The proper design of this experiment requires that the RTs engaged in DNA synthesis at low concentration polymerize with similar efficiency as those operating at the higher concentration. This was examined by determining the percentage of radiolabeled DNA primers that were extended by RT along the full length of the RNA donor template (DE). The substrate was the RNA donor annealed to a DNA primer having or lacking the PCIS (Fig. 1a). RT concentrations tested were 37 nM and 0.64 nM WT RT (Fig. 1b and c). Significantly, we calculated this value in two ways, by including (+primer) or excluding (−primer) unextended primer in the denominator of the quotient (Fig. 1c) (see Materials and Methods). Excluding unextended primer from the calculation assessed the efficiency of polymerization on those primers that sustained synthesis. Results indicated a similar degree of primer extension at either 37 nM or 0.64 nM RT concentrations.
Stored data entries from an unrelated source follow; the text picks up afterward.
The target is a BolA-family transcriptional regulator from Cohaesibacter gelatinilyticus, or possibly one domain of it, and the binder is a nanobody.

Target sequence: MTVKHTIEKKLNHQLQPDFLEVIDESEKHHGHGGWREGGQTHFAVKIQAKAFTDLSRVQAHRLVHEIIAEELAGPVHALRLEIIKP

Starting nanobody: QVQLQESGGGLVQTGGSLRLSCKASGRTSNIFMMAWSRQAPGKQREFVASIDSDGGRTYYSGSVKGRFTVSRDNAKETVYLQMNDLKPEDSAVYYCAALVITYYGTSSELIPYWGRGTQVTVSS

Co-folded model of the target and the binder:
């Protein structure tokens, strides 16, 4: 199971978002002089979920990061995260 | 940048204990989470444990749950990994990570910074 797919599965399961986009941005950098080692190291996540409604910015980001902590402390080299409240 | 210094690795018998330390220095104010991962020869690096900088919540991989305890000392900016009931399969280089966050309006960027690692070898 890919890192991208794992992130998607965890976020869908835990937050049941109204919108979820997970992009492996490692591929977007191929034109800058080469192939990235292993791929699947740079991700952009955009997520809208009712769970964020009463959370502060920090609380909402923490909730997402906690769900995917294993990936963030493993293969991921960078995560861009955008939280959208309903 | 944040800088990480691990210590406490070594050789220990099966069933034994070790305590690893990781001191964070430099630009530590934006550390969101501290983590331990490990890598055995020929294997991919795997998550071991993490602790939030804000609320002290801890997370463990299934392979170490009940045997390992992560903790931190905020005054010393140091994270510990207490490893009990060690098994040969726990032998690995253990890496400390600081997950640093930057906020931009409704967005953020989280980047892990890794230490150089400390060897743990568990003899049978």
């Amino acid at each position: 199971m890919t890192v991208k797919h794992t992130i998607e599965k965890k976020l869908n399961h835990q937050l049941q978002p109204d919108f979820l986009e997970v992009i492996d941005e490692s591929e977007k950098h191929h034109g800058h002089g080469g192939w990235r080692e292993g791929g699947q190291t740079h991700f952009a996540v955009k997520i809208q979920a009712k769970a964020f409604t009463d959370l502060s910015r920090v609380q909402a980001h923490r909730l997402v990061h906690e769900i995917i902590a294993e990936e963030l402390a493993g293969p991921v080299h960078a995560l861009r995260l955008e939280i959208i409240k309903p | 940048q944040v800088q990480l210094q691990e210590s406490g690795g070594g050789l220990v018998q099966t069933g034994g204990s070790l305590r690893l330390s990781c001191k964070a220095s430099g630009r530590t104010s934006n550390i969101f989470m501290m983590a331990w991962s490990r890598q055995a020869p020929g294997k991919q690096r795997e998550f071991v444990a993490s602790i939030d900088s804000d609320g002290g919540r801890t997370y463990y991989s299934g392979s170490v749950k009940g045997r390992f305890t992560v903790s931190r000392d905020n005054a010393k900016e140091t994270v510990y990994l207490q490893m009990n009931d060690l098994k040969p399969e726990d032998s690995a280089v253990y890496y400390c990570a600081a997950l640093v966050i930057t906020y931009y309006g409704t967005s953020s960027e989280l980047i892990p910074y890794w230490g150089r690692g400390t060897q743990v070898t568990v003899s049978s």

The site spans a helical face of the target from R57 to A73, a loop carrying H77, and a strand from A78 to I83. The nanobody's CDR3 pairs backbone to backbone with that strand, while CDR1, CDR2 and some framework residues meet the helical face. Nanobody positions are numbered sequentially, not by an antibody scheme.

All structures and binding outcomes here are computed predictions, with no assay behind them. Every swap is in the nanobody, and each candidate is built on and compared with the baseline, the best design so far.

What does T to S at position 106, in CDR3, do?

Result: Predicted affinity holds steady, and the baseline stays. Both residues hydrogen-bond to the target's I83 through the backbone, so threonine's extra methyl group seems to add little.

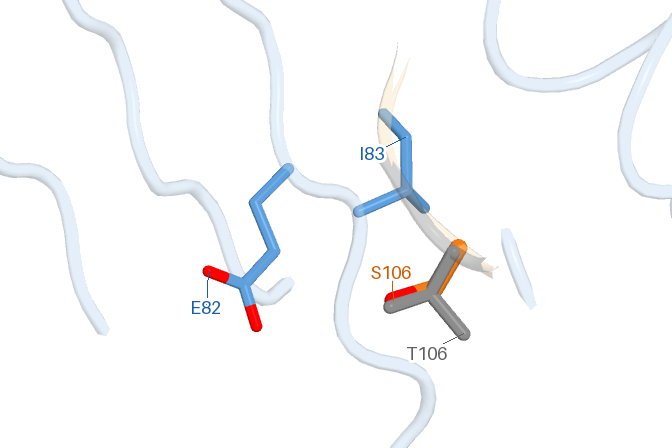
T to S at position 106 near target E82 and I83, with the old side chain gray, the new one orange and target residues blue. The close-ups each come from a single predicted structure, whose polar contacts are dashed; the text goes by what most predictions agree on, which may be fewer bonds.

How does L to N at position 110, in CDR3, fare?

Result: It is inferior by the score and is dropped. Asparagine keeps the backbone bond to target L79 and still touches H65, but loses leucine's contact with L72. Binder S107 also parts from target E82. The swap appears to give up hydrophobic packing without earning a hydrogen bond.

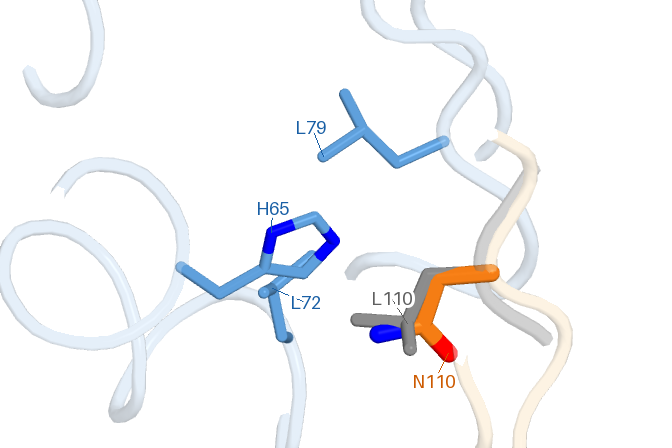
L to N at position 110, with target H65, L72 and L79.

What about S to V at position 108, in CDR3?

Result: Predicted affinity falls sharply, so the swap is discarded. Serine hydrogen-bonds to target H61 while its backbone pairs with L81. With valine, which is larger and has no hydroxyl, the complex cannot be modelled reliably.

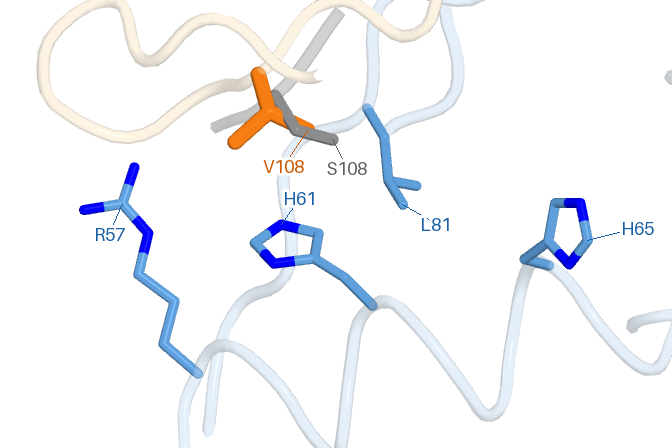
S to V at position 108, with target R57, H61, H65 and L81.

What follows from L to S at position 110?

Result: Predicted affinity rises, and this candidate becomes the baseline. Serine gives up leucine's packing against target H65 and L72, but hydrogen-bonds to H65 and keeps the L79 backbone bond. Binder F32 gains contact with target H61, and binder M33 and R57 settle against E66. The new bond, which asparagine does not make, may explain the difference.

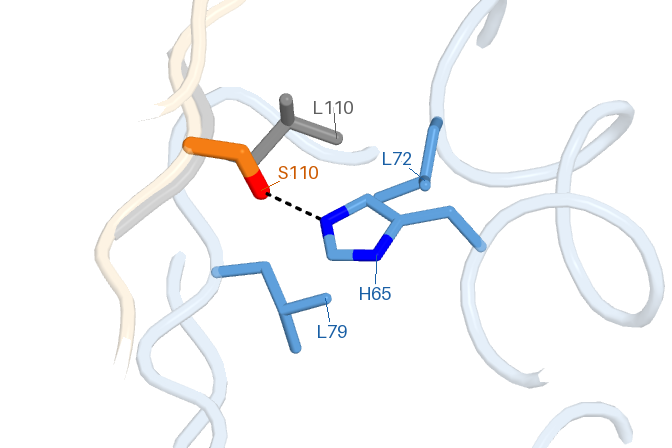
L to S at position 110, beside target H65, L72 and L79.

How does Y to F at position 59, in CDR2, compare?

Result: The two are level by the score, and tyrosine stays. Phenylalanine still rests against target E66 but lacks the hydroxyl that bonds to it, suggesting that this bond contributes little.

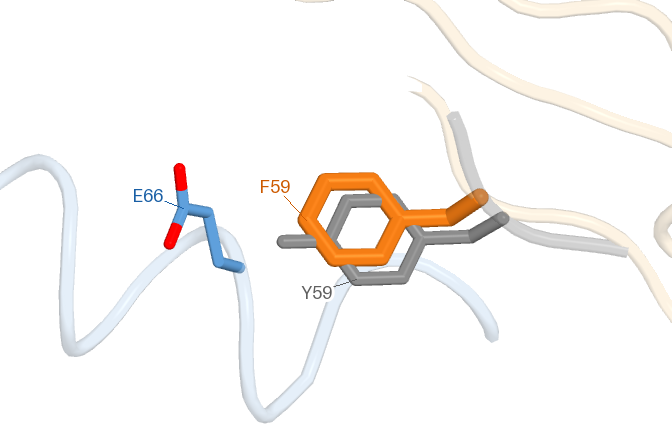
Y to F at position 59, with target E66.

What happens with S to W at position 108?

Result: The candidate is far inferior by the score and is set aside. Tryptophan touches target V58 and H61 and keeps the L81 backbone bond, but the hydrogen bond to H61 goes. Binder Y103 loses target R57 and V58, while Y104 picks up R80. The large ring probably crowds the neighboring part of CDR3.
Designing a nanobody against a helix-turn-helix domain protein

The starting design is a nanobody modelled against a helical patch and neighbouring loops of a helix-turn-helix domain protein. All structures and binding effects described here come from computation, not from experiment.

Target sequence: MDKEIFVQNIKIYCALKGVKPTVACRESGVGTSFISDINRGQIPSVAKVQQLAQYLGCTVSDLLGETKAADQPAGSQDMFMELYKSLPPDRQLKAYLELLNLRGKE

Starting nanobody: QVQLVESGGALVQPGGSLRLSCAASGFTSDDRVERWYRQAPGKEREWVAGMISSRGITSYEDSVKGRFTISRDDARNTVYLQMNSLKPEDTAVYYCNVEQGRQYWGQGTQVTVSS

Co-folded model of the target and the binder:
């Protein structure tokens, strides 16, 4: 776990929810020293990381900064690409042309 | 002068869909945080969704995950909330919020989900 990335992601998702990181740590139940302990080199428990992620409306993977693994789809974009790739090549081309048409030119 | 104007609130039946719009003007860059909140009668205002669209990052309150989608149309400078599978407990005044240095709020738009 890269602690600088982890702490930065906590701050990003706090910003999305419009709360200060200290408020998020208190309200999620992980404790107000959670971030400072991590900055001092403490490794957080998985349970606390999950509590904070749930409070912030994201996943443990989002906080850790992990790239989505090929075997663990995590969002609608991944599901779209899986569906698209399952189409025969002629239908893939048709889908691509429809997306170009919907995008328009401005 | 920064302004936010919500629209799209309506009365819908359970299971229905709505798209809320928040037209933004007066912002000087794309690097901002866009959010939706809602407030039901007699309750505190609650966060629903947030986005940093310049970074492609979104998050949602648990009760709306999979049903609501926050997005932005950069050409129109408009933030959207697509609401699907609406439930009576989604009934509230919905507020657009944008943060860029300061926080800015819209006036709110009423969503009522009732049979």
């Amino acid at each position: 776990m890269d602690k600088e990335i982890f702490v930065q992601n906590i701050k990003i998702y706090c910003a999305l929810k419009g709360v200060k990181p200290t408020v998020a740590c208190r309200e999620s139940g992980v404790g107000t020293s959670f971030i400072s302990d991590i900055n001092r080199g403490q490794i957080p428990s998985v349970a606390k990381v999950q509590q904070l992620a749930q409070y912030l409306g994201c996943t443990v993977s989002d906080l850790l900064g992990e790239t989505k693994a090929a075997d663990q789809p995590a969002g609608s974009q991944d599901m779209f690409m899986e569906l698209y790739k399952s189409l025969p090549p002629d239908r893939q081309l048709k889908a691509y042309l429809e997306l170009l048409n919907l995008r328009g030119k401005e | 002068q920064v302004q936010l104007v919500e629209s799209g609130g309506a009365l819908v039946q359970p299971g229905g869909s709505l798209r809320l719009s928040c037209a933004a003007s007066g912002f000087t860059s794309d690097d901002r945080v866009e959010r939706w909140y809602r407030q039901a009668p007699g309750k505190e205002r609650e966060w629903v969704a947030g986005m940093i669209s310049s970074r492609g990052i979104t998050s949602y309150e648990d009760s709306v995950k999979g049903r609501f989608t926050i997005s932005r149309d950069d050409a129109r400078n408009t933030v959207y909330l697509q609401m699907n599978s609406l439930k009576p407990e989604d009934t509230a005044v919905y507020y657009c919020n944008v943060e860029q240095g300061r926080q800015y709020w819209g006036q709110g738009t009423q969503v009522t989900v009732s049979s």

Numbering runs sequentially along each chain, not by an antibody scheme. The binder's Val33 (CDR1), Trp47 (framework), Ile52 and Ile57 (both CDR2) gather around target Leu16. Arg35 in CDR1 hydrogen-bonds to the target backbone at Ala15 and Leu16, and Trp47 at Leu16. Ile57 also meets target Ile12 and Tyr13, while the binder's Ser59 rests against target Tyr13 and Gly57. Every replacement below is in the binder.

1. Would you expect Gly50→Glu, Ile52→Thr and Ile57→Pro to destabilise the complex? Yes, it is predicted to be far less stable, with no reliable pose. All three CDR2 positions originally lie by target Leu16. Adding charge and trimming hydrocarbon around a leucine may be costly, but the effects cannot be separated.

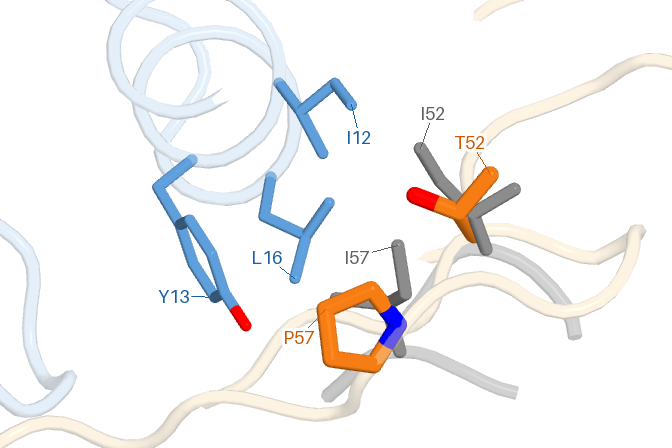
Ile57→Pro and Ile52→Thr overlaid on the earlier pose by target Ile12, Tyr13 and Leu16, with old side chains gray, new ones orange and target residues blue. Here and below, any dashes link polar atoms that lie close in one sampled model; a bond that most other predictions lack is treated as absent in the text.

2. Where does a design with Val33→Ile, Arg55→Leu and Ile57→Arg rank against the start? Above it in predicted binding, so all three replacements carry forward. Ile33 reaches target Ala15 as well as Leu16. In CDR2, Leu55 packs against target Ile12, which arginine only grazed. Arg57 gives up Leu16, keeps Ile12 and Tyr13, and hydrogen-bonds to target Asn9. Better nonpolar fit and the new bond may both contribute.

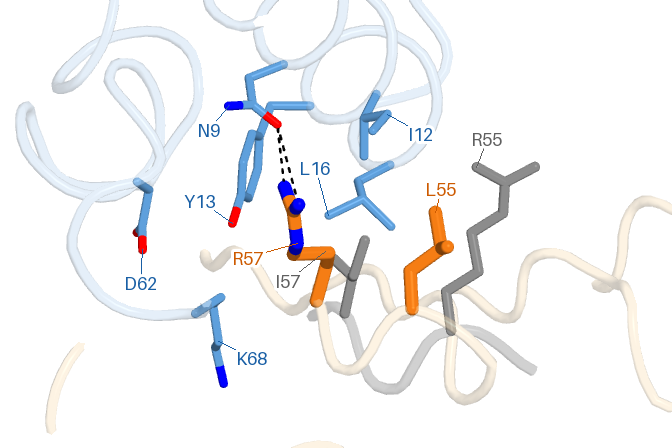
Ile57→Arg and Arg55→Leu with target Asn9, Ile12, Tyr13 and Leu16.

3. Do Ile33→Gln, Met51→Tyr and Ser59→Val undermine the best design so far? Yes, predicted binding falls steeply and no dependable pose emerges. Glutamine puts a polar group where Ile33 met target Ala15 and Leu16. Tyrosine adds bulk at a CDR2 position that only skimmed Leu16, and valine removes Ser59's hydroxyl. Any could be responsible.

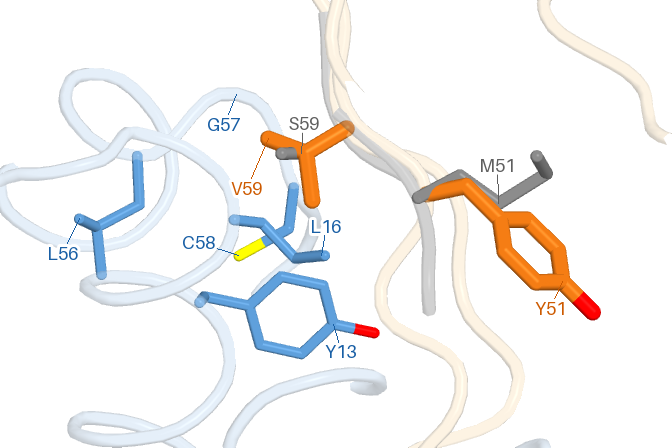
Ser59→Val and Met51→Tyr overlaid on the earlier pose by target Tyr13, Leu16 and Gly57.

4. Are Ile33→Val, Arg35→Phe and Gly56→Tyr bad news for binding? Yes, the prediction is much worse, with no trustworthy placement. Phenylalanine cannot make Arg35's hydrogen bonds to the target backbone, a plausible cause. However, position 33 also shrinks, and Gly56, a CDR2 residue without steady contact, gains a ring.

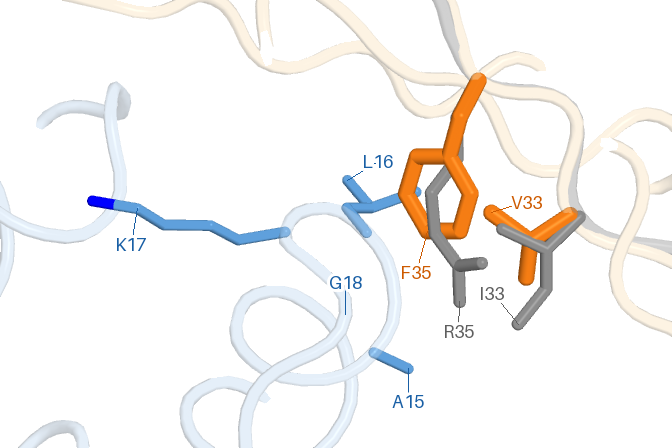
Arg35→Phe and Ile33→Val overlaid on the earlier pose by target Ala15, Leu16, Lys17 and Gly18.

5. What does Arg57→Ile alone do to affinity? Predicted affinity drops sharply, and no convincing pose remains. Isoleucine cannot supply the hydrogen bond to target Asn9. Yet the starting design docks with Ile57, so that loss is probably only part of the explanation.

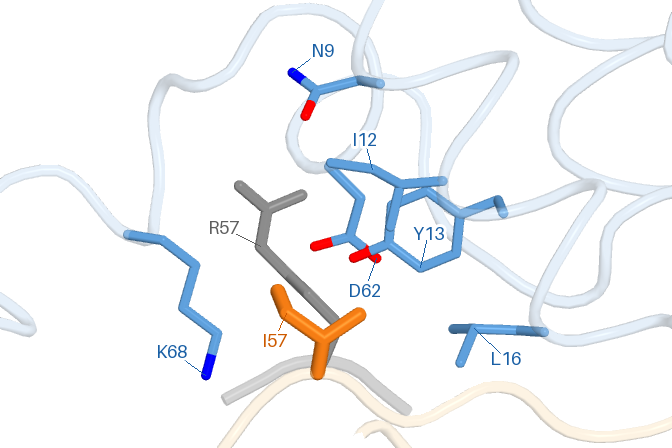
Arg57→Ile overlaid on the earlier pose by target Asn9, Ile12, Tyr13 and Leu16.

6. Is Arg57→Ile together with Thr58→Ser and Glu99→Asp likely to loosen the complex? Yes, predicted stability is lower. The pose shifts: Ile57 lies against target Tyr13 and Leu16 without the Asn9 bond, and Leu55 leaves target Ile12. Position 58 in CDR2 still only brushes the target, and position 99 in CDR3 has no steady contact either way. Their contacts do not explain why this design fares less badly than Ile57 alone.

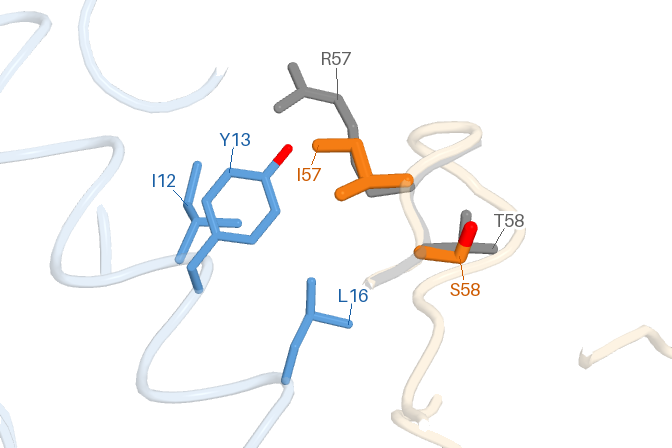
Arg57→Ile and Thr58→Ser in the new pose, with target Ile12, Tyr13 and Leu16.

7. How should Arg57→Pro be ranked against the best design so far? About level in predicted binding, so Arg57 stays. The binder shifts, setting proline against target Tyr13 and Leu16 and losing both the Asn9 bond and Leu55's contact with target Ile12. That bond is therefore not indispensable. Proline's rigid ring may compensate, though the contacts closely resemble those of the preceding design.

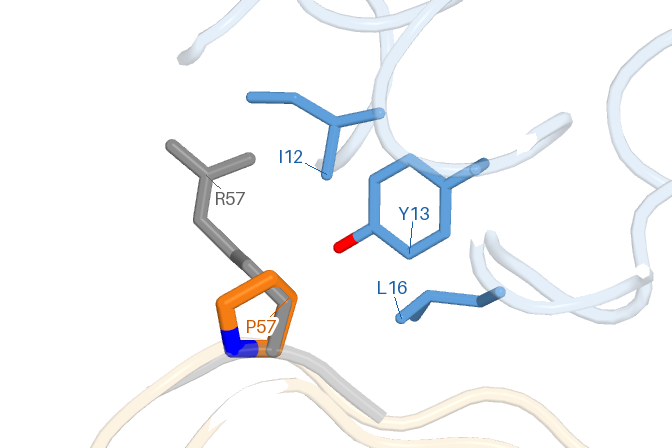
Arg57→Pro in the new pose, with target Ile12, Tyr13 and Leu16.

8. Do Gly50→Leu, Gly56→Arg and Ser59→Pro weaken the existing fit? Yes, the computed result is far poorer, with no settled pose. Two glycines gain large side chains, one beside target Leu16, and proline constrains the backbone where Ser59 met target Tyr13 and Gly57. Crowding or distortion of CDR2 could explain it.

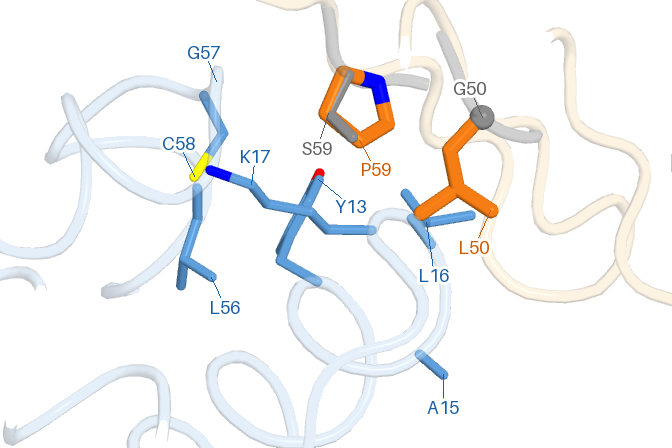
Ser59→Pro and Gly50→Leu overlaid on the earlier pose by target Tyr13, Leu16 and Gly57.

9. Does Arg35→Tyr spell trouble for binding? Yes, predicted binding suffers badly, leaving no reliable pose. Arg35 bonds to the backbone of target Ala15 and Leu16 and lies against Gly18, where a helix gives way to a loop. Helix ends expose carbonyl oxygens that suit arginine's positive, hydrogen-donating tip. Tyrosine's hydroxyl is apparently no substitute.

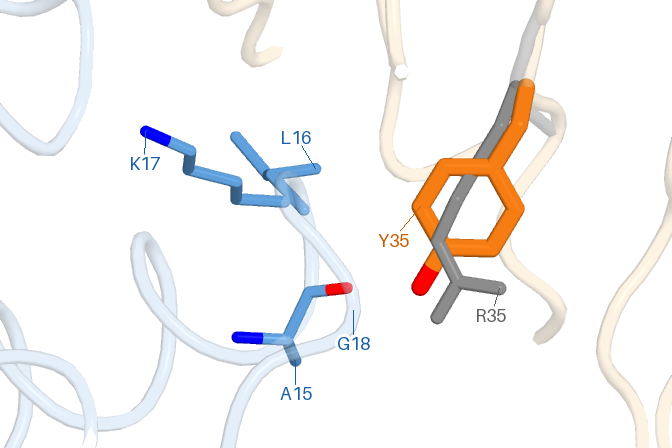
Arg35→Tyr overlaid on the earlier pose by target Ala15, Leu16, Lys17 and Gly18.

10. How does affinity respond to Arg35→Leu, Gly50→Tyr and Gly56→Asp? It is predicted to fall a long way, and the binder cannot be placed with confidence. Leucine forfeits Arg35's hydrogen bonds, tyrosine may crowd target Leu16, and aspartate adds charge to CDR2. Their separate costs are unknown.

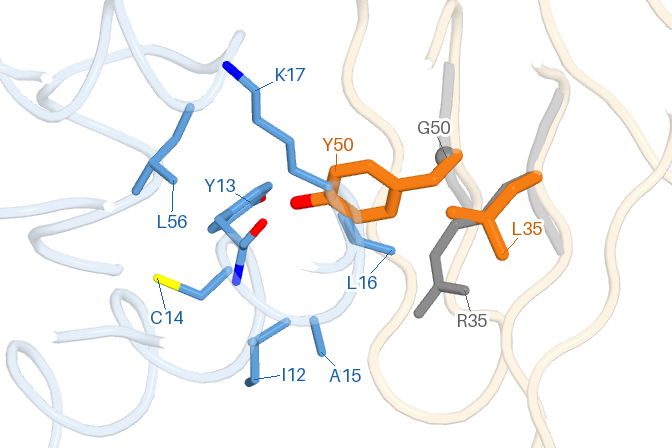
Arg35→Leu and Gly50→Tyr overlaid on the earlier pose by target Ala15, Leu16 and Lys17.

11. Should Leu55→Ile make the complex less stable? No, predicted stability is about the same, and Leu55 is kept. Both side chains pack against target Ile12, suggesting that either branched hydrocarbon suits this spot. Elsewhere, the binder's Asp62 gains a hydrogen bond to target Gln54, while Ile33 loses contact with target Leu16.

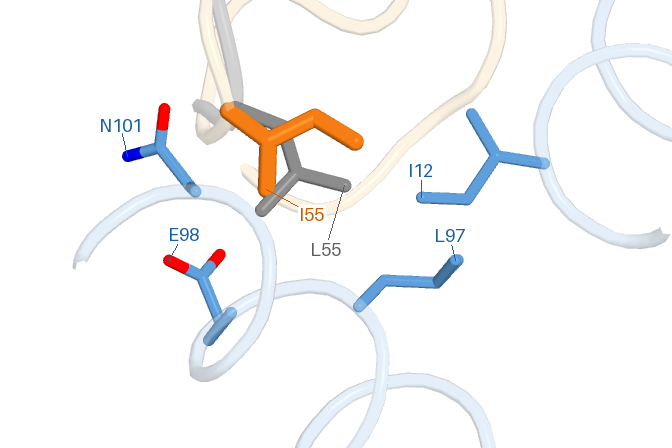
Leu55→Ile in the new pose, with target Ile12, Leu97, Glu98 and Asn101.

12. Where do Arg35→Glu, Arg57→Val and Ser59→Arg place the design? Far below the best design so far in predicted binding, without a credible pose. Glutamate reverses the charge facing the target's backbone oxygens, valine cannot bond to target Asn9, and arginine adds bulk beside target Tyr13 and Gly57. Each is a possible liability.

This shows that the RT was sufficiently active and processive on those primers that were being extended that synthesis occurred with similar efficiency to that at the higher RT concentration. Moreover, supplementing the reaction with 37 nM E478Q RT, which should have augmented synthesis of any primers from which the WT RT dissociated during the reaction, had little effect on the −primer results.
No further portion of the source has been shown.